Records from a data collection:
----

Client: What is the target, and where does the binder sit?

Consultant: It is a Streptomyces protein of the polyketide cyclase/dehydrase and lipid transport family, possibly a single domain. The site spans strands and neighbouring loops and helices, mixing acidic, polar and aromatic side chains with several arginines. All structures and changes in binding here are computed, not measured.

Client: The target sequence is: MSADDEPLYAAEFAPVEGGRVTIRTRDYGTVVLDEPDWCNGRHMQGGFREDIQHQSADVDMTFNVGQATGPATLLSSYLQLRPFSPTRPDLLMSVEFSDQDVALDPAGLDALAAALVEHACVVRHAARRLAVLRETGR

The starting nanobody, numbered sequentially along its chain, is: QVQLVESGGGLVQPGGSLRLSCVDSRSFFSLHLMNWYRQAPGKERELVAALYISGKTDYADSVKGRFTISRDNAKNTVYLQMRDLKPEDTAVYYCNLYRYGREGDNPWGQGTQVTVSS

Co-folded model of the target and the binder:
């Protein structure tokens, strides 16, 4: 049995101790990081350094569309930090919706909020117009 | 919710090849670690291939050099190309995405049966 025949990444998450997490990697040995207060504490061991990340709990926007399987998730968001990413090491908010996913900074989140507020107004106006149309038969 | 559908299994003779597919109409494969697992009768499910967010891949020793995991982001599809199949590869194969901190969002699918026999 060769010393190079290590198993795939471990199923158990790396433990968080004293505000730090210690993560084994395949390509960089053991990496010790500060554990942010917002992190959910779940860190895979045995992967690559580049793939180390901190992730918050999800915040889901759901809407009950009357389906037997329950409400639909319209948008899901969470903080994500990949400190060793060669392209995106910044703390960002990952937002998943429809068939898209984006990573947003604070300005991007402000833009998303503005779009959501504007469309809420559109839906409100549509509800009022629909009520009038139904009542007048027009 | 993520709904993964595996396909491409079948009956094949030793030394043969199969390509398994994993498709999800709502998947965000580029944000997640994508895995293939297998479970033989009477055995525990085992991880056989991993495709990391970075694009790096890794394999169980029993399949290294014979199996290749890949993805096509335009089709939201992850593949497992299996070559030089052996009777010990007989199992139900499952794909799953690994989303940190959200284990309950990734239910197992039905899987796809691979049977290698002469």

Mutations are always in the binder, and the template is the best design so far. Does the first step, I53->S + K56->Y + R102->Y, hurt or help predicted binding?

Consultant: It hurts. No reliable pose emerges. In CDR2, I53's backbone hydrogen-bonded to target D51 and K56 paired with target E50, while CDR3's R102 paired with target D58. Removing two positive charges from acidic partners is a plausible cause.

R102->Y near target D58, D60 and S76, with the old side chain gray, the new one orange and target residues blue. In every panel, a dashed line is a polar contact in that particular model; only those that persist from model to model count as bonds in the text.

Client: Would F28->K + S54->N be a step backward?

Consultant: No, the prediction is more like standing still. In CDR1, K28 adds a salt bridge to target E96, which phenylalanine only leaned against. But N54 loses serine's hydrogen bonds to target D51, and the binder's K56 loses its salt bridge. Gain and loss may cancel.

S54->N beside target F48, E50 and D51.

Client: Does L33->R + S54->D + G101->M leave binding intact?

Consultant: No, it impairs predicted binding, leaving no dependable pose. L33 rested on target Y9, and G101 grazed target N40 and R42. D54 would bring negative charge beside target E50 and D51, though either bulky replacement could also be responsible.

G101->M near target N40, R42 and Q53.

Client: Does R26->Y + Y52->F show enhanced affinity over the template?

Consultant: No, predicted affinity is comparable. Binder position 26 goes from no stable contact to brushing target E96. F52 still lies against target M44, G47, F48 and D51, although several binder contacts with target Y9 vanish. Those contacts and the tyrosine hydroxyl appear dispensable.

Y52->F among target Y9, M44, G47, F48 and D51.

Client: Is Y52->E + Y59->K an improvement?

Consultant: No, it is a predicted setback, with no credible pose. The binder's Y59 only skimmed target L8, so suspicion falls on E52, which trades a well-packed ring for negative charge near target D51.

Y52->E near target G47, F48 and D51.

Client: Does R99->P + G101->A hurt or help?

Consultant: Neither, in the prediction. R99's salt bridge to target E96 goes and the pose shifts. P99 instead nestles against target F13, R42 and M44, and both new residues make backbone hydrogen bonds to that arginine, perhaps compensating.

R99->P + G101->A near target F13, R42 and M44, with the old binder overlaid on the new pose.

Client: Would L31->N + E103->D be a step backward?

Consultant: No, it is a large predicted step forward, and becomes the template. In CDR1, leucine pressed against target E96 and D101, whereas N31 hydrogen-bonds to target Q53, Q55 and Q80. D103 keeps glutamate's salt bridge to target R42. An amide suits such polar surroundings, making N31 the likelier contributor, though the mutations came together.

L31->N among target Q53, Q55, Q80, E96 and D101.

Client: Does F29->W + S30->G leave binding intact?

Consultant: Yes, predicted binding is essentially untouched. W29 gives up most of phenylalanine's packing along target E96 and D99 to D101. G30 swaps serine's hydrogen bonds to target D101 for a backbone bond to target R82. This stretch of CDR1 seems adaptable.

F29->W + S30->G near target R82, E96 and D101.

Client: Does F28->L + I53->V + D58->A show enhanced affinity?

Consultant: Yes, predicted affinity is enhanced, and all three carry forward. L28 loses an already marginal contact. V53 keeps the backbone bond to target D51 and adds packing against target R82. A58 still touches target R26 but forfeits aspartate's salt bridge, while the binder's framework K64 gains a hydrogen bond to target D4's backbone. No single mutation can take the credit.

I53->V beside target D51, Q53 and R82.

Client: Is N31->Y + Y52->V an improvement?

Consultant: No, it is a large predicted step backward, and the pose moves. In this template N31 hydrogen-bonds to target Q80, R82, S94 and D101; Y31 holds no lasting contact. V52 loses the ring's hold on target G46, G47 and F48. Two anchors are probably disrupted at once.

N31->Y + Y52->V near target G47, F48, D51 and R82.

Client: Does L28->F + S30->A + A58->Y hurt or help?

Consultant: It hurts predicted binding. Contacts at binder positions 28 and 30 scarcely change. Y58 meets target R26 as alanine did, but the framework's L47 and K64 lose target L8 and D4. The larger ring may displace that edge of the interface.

----

WORK INSTRUCTIONS: Those lines above that contain the string "keeps" should be returned.

ANSWER SECTION:
Consultant: No, it is a large predicted step forward, and becomes the template. In CDR1, leucine pressed against target E96 and D101, whereas N31 hydrogen-bonds to target Q53, Q55 and Q80. D103 keeps glutamate's salt bridge to target R42. An amide suits such polar surroundings, making N31 the likelier contributor, though the mutations came together.
Consultant: Yes, predicted affinity is enhanced, and all three carry forward. L28 loses an already marginal contact. V53 keeps the backbone bond to target D51 and adds packing against target R82. A58 still touches target R26 but forfeits aspartate's salt bridge, while the binder's framework K64 gains a hydrogen bond to target D4's backbone. No single mutation can take the credit.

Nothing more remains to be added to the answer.